Work instruction:
Each record needs to be retyped exactly, though its pictures should not appear.

Top of Data supplied

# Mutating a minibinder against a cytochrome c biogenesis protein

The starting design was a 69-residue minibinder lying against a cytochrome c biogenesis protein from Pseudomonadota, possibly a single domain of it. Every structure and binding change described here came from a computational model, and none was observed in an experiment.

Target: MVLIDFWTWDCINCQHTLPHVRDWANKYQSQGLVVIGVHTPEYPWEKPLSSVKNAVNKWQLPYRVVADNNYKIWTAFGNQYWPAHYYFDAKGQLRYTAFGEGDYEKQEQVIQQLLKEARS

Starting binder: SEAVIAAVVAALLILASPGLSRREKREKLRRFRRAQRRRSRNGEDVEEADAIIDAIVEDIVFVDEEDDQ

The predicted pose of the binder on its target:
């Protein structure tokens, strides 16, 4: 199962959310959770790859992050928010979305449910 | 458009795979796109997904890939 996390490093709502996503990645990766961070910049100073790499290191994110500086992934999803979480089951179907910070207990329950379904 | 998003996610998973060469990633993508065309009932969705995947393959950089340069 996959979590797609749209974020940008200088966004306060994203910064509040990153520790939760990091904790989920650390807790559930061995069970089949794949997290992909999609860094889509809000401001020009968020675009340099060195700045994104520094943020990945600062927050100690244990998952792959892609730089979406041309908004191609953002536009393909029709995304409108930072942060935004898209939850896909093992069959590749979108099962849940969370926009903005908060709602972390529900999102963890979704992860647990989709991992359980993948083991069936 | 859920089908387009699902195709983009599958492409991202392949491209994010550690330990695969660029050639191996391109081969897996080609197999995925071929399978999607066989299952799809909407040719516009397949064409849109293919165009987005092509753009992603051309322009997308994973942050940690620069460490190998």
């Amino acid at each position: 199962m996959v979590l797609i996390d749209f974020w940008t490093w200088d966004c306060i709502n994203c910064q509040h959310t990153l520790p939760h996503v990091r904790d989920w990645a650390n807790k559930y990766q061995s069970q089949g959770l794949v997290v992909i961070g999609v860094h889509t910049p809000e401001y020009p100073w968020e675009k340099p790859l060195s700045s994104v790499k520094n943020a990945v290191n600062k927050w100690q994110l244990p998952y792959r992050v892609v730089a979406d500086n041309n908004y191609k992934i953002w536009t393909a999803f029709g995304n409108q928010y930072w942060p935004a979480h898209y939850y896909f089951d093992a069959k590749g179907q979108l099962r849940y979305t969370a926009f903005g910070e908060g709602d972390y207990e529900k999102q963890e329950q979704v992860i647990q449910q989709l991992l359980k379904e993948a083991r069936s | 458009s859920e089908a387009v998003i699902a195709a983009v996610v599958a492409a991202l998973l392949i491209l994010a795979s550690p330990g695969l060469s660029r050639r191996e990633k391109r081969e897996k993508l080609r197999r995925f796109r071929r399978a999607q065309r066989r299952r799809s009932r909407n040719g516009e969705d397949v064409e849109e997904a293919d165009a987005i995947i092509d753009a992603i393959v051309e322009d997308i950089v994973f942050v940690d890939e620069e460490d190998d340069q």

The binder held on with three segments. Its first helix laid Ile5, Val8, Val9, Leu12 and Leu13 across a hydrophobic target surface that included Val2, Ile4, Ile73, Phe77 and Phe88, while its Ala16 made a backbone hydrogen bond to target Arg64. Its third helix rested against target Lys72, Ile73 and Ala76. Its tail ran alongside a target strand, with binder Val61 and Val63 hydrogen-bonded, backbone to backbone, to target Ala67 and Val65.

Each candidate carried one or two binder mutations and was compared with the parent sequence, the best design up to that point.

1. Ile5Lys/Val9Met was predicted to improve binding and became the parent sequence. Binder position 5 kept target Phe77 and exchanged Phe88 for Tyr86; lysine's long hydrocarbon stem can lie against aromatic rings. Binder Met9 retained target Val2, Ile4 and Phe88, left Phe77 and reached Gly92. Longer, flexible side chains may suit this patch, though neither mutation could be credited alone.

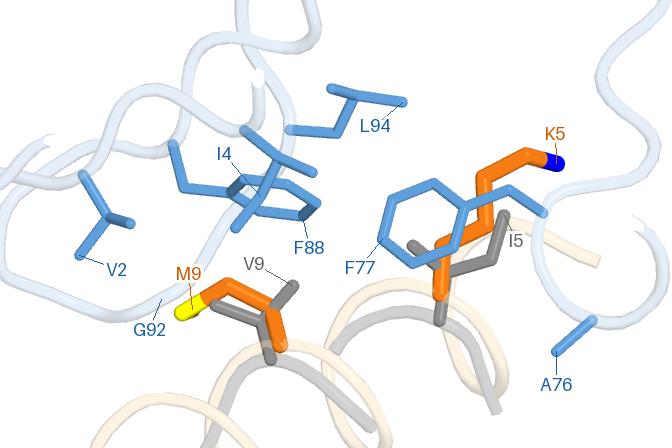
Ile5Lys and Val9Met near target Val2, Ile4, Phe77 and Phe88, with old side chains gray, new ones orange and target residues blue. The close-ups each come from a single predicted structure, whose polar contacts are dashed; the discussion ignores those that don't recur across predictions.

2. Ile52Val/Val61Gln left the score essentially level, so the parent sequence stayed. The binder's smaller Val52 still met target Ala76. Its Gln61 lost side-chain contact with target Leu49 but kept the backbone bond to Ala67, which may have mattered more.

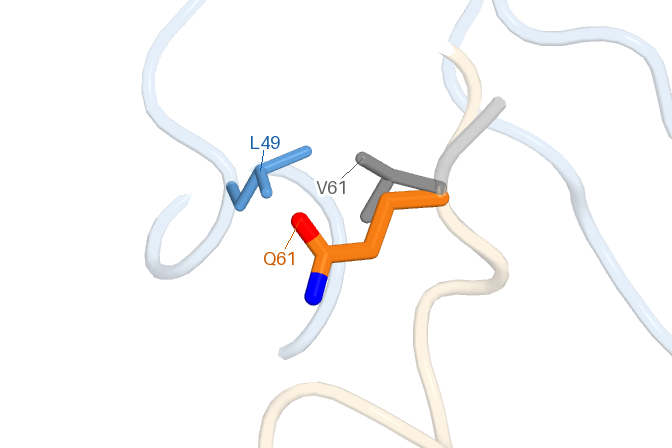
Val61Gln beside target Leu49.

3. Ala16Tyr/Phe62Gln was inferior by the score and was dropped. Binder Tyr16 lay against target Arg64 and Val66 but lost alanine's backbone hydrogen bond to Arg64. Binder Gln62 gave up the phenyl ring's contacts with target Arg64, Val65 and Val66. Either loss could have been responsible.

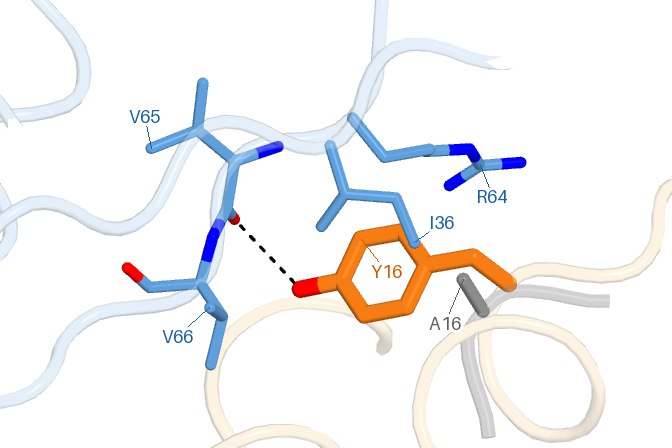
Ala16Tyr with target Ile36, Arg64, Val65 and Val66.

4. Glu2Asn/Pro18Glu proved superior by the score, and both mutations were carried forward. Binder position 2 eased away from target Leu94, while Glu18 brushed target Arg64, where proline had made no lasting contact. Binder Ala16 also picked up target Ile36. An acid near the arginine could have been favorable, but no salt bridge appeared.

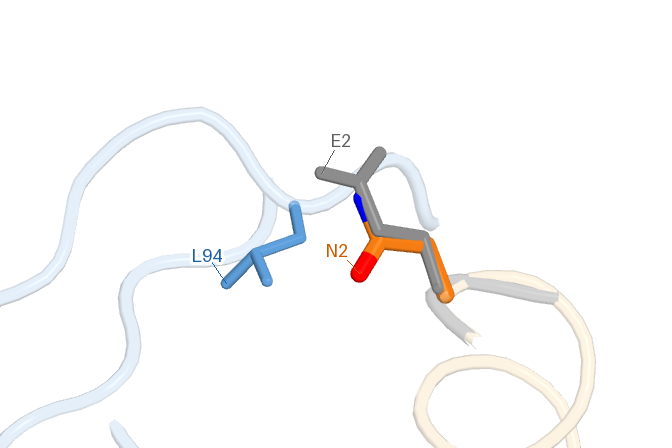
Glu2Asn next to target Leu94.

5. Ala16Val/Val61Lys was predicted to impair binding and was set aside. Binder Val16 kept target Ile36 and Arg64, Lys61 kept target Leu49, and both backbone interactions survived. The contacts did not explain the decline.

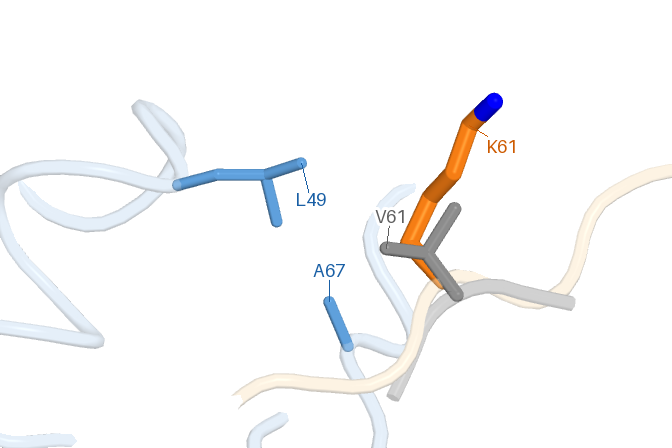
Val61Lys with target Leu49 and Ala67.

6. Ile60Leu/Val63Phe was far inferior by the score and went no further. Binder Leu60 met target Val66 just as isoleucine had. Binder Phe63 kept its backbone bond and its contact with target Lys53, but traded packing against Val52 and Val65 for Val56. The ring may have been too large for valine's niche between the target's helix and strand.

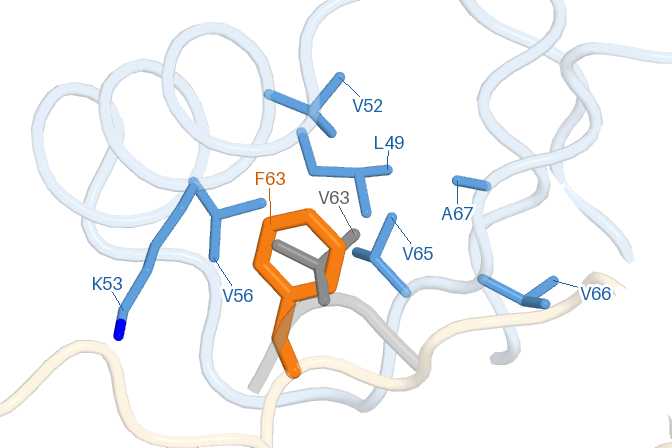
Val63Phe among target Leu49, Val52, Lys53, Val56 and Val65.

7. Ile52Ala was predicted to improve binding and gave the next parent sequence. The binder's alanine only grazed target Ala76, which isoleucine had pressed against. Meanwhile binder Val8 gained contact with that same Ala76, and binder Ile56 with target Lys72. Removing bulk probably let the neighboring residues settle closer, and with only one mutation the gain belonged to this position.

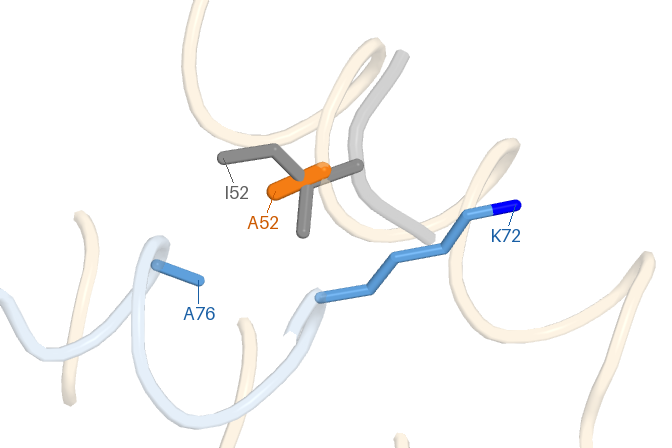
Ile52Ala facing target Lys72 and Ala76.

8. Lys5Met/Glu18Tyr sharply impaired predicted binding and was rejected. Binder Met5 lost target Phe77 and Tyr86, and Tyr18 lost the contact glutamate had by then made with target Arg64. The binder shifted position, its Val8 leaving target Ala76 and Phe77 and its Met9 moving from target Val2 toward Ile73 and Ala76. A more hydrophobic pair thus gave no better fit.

Bottom of Data supplied

Answer:
# Mutating a minibinder against a cytochrome c biogenesis protein

The starting design was a 69-residue minibinder lying against a cytochrome c biogenesis protein from Pseudomonadota, possibly a single domain of it. Every structure and binding change described here came from a computational model, and none was observed in an experiment.

Target: MVLIDFWTWDCINCQHTLPHVRDWANKYQSQGLVVIGVHTPEYPWEKPLSSVKNAVNKWQLPYRVVADNNYKIWTAFGNQYWPAHYYFDAKGQLRYTAFGEGDYEKQEQVIQQLLKEARS

Starting binder: SEAVIAAVVAALLILASPGLSRREKREKLRRFRRAQRRRSRNGEDVEEADAIIDAIVEDIVFVDEEDDQ

The predicted pose of the binder on its target:
């Protein structure tokens, strides 16, 4: 199962959310959770790859992050928010979305449910 | 458009795979796109997904890939 996390490093709502996503990645990766961070910049100073790499290191994110500086992934999803979480089951179907910070207990329950379904 | 998003996610998973060469990633993508065309009932969705995947393959950089340069 996959979590797609749209974020940008200088966004306060994203910064509040990153520790939760990091904790989920650390807790559930061995069970089949794949997290992909999609860094889509809000401001020009968020675009340099060195700045994104520094943020990945600062927050100690244990998952792959892609730089979406041309908004191609953002536009393909029709995304409108930072942060935004898209939850896909093992069959590749979108099962849940969370926009903005908060709602972390529900999102963890979704992860647990989709991992359980993948083991069936 | 859920089908387009699902195709983009599958492409991202392949491209994010550690330990695969660029050639191996391109081969897996080609197999995925071929399978999607066989299952799809909407040719516009397949064409849109293919165009987005092509753009992603051309322009997308994973942050940690620069460490190998």
């Amino acid at each position: 199962m996959v979590l797609i996390d749209f974020w940008t490093w200088d966004c306060i709502n994203c910064q509040h959310t990153l520790p939760h996503v990091r904790d989920w990645a650390n807790k559930y990766q061995s069970q089949g959770l794949v997290v992909i961070g999609v860094h889509t910049p809000e401001y020009p100073w968020e675009k340099p790859l060195s700045s994104v790499k520094n943020a990945v290191n600062k927050w100690q994110l244990p998952y792959r992050v892609v730089a979406d500086n041309n908004y191609k992934i953002w536009t393909a999803f029709g995304n409108q928010y930072w942060p935004a979480h898209y939850y896909f089951d093992a069959k590749g179907q979108l099962r849940y979305t969370a926009f903005g910070e908060g709602d972390y207990e529900k999102q963890e329950q979704v992860i647990q449910q989709l991992l359980k379904e993948a083991r069936s | 458009s859920e089908a387009v998003i699902a195709a983009v996610v599958a492409a991202l998973l392949i491209l994010a795979s550690p330990g695969l060469s660029r050639r191996e990633k391109r081969e897996k993508l080609r197999r995925f796109r071929r399978a999607q065309r066989r299952r799809s009932r909407n040719g516009e969705d397949v064409e849109e997904a293919d165009a987005i995947i092509d753009a992603i393959v051309e322009d997308i950089v994973f942050v940690d890939e620069e460490d190998d340069q």

The binder held on with three segments. Its first helix laid Ile5, Val8, Val9, Leu12 and Leu13 across a hydrophobic target surface that included Val2, Ile4, Ile73, Phe77 and Phe88, while its Ala16 made a backbone hydrogen bond to target Arg64. Its third helix rested against target Lys72, Ile73 and Ala76. Its tail ran alongside a target strand, with binder Val61 and Val63 hydrogen-bonded, backbone to backbone, to target Ala67 and Val65.

Each candidate carried one or two binder mutations and was compared with the parent sequence, the best design up to that point.

1. Ile5Lys/Val9Met was predicted to improve binding and became the parent sequence. Binder position 5 kept target Phe77 and exchanged Phe88 for Tyr86; lysine's long hydrocarbon stem can lie against aromatic rings. Binder Met9 retained target Val2, Ile4 and Phe88, left Phe77 and reached Gly92. Longer, flexible side chains may suit this patch, though neither mutation could be credited alone.

Ile5Lys and Val9Met near target Val2, Ile4, Phe77 and Phe88, with old side chains gray, new ones orange and target residues blue. The close-ups each come from a single predicted structure, whose polar contacts are dashed; the discussion ignores those that don't recur across predictions.

2. Ile52Val/Val61Gln left the score essentially level, so the parent sequence stayed. The binder's smaller Val52 still met target Ala76. Its Gln61 lost side-chain contact with target Leu49 but kept the backbone bond to Ala67, which may have mattered more.

Val61Gln beside target Leu49.

3. Ala16Tyr/Phe62Gln was inferior by the score and was dropped. Binder Tyr16 lay against target Arg64 and Val66 but lost alanine's backbone hydrogen bond to Arg64. Binder Gln62 gave up the phenyl ring's contacts with target Arg64, Val65 and Val66. Either loss could have been responsible.

Ala16Tyr with target Ile36, Arg64, Val65 and Val66.

4. Glu2Asn/Pro18Glu proved superior by the score, and both mutations were carried forward. Binder position 2 eased away from target Leu94, while Glu18 brushed target Arg64, where proline had made no lasting contact. Binder Ala16 also picked up target Ile36. An acid near the arginine could have been favorable, but no salt bridge appeared.

Glu2Asn next to target Leu94.

5. Ala16Val/Val61Lys was predicted to impair binding and was set aside. Binder Val16 kept target Ile36 and Arg64, Lys61 kept target Leu49, and both backbone interactions survived. The contacts did not explain the decline.

Val61Lys with target Leu49 and Ala67.

6. Ile60Leu/Val63Phe was far inferior by the score and went no further. Binder Leu60 met target Val66 just as isoleucine had. Binder Phe63 kept its backbone bond and its contact with target Lys53, but traded packing against Val52 and Val65 for Val56. The ring may have been too large for valine's niche between the target's helix and strand.

Val63Phe among target Leu49, Val52, Lys53, Val56 and Val65.

7. Ile52Ala was predicted to improve binding and gave the next parent sequence. The binder's alanine only grazed target Ala76, which isoleucine had pressed against. Meanwhile binder Val8 gained contact with that same Ala76, and binder Ile56 with target Lys72. Removing bulk probably let the neighboring residues settle closer, and with only one mutation the gain belonged to this position.

Ile52Ala facing target Lys72 and Ala76.

8. Lys5Met/Glu18Tyr sharply impaired predicted binding and was rejected. Binder Met5 lost target Phe77 and Tyr86, and Tyr18 lost the contact glutamate had by then made with target Arg64. The binder shifted position, its Val8 leaving target Ala76 and Phe77 and its Met9 moving from target Val2 toward Ile73 and Ala76. A more hydrophobic pair thus gave no better fit.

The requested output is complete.